Jewish Temple in Alexandria allocated EGP 40m for renovation

Daily News Egypt
3 Min Read

As an inseparable part of the Alexandrian heritage that was about to fade, the restoration of the Eliyahu Hanavi Synagogue, known as the Jewish Temple, took place. For years, the building was facing the danger of total collapse, without any interference from officials, a fact that is about to change after the Ministry of Antiquities allocated EGP 40m for its renovation process.

Abandoned in the middle of Alexandria’s historical El-Naby Daniel Street, the timeworn, racked building is the second biggest synagogue in the world and the first in the Middle East.

Earlier this year, the ceiling of the synagogue collapsed, causing its closure until it is fully restored.

The restoration process will include the construction of the temple as well as the architectural design, according to a statement by El-Sa’eed Helmy, head of the Islamic and Coptic Relics department at the Ministry of Antiquities, to one of the privately owned newspapers in Egypt.

The ministry will start the restoration process once it is approved by the ministry’s board of directors in the upcoming general meeting. However, according to El-Sa’eed, Article 30 of laws no.117, 3, and 61 state that the Jewish community in Egypt should be the financing body for renovating the temple, as they are the advantaged body.

The synagogue was built in 1354 and was the subject of bombardment by French forces in 1798. It was restored in the 1850s by the then-ruling Egyptian royal family.

According to state-owned media portal Al-Ahram, the Ministry of Antiquities previously refused Israeli funding to restore the temple.
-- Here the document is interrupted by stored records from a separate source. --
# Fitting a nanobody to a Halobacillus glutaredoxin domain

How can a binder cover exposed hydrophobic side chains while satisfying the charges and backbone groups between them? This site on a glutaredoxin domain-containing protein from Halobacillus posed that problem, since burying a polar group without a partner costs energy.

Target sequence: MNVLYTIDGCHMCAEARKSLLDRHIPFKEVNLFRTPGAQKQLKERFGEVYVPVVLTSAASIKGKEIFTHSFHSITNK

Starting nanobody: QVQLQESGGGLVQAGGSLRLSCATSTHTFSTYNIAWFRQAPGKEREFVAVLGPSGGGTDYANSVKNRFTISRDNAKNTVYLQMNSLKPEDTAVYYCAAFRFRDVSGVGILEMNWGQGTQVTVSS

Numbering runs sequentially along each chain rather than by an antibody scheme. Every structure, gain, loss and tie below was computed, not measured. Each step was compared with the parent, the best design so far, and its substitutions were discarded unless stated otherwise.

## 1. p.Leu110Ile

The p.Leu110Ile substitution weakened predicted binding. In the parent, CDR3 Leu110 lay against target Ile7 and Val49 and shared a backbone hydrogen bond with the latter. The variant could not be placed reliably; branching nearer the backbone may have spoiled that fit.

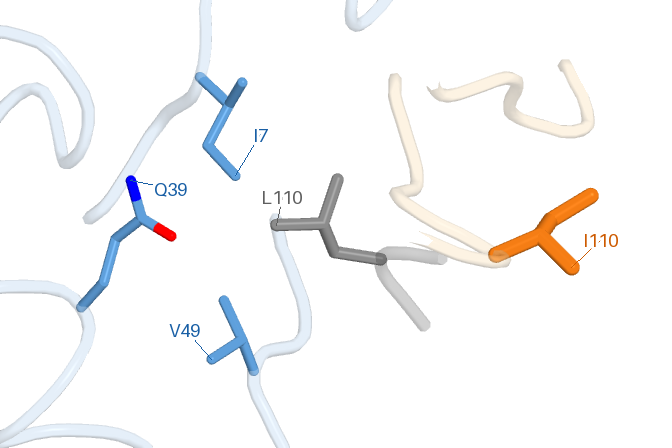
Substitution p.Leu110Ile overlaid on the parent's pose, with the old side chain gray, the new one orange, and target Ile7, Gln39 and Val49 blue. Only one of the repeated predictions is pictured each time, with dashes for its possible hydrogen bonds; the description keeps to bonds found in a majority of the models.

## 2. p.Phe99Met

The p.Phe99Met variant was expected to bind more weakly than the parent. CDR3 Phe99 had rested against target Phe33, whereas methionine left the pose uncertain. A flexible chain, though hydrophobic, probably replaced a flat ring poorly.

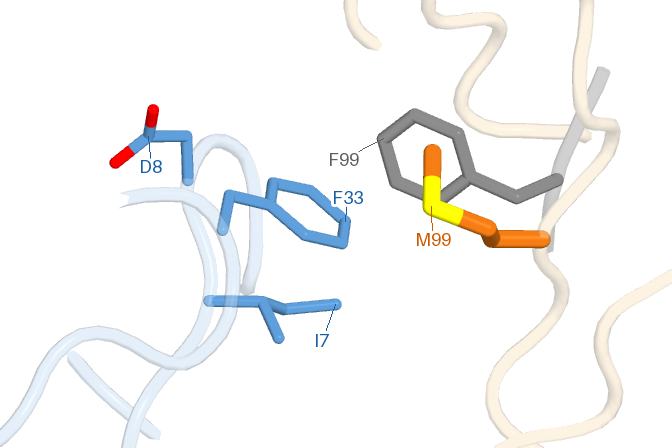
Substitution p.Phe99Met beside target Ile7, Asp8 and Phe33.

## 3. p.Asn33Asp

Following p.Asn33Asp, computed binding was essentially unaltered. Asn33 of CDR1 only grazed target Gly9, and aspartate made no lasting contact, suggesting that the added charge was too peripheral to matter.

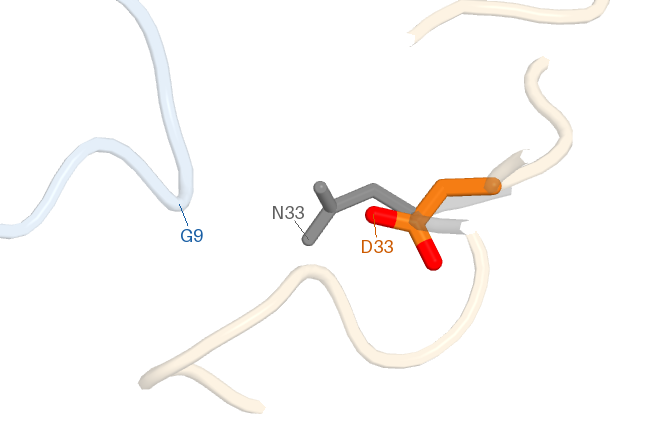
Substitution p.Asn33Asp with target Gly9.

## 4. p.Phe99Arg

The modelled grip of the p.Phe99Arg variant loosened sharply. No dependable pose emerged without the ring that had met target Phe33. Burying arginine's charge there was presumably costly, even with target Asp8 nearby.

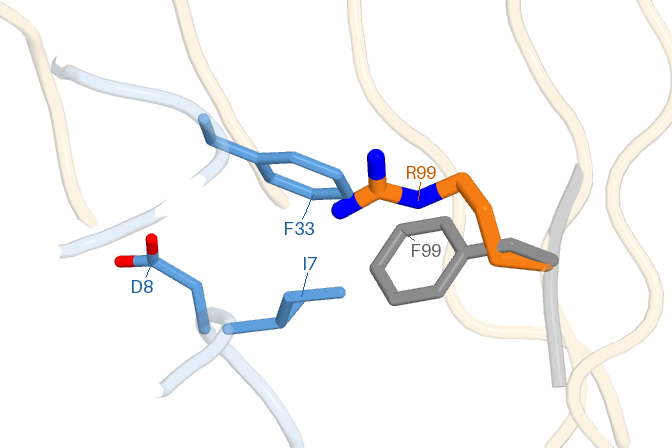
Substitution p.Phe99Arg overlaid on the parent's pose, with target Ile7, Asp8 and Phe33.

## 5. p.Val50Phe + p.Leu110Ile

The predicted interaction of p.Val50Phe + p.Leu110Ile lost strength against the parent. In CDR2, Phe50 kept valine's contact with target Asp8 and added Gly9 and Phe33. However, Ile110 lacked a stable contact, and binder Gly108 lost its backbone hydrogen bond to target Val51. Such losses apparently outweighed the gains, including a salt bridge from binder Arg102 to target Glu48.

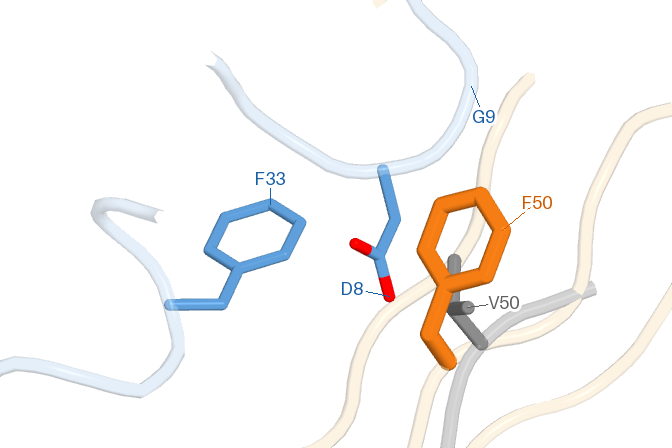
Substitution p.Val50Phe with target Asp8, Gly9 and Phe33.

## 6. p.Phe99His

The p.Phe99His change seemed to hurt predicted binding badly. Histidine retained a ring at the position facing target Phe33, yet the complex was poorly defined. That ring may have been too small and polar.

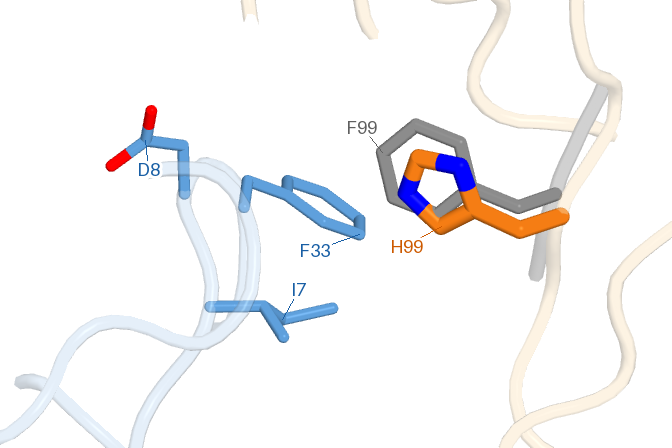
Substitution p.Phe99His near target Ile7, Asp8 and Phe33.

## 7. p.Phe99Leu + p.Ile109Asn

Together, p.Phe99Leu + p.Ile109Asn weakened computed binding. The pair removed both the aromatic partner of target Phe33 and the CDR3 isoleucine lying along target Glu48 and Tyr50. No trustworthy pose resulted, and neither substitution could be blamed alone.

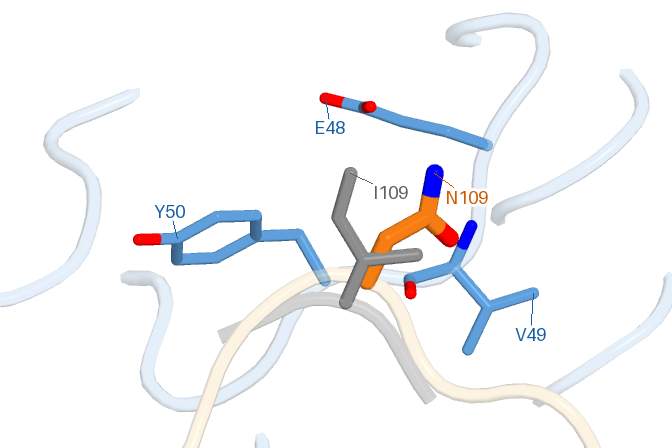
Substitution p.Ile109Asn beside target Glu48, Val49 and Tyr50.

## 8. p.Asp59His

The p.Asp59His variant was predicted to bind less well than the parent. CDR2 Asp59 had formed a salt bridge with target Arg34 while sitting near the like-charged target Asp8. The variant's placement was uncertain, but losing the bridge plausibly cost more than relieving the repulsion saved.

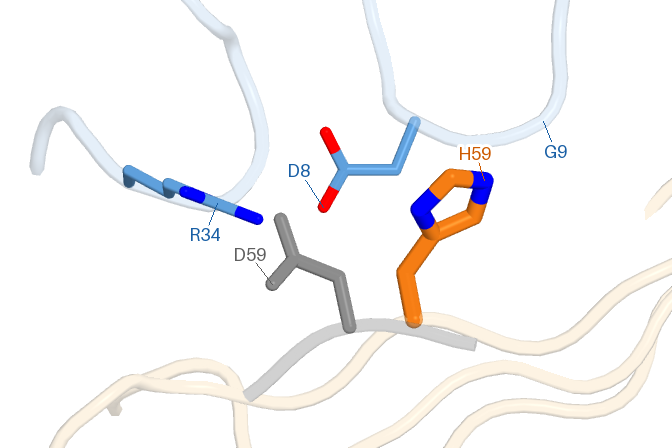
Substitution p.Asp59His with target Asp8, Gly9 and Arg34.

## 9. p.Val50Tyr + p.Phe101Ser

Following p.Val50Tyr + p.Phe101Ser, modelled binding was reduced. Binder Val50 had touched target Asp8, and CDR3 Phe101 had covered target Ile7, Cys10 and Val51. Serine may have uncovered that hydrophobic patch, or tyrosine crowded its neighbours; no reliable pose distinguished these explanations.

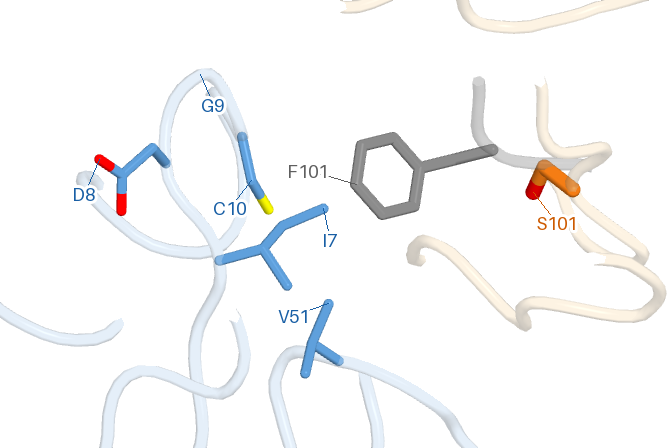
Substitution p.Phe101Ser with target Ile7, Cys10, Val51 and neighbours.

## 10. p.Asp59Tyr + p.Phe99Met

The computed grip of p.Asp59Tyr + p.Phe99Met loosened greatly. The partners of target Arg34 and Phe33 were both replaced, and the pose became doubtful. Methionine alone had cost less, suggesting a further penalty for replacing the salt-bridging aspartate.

In 2016, Israeli Minister David Govrin had offered funding for the restoration of the temple, yet he was met with instant refusal.

El-Sa’eed explained that “Egypt has a clear direct stand from Israel, and it doesn’t accept any money from it,” according to Al-Ahram.

“The temple is located on Egyptian lands, and we would never accept Israeli money to renovate our heritage,” he added.

The ancient building’s mirror front is full of cracks, and the walls are in a “severe deterioration phase”, as Waad Allah Abu El-Alaa’, a project engineer at the ministry described.

“The building’s glass is very rare, so in order to reproduce a similar type of the glass that there was in 1910, it costs us a lot of money,” he added.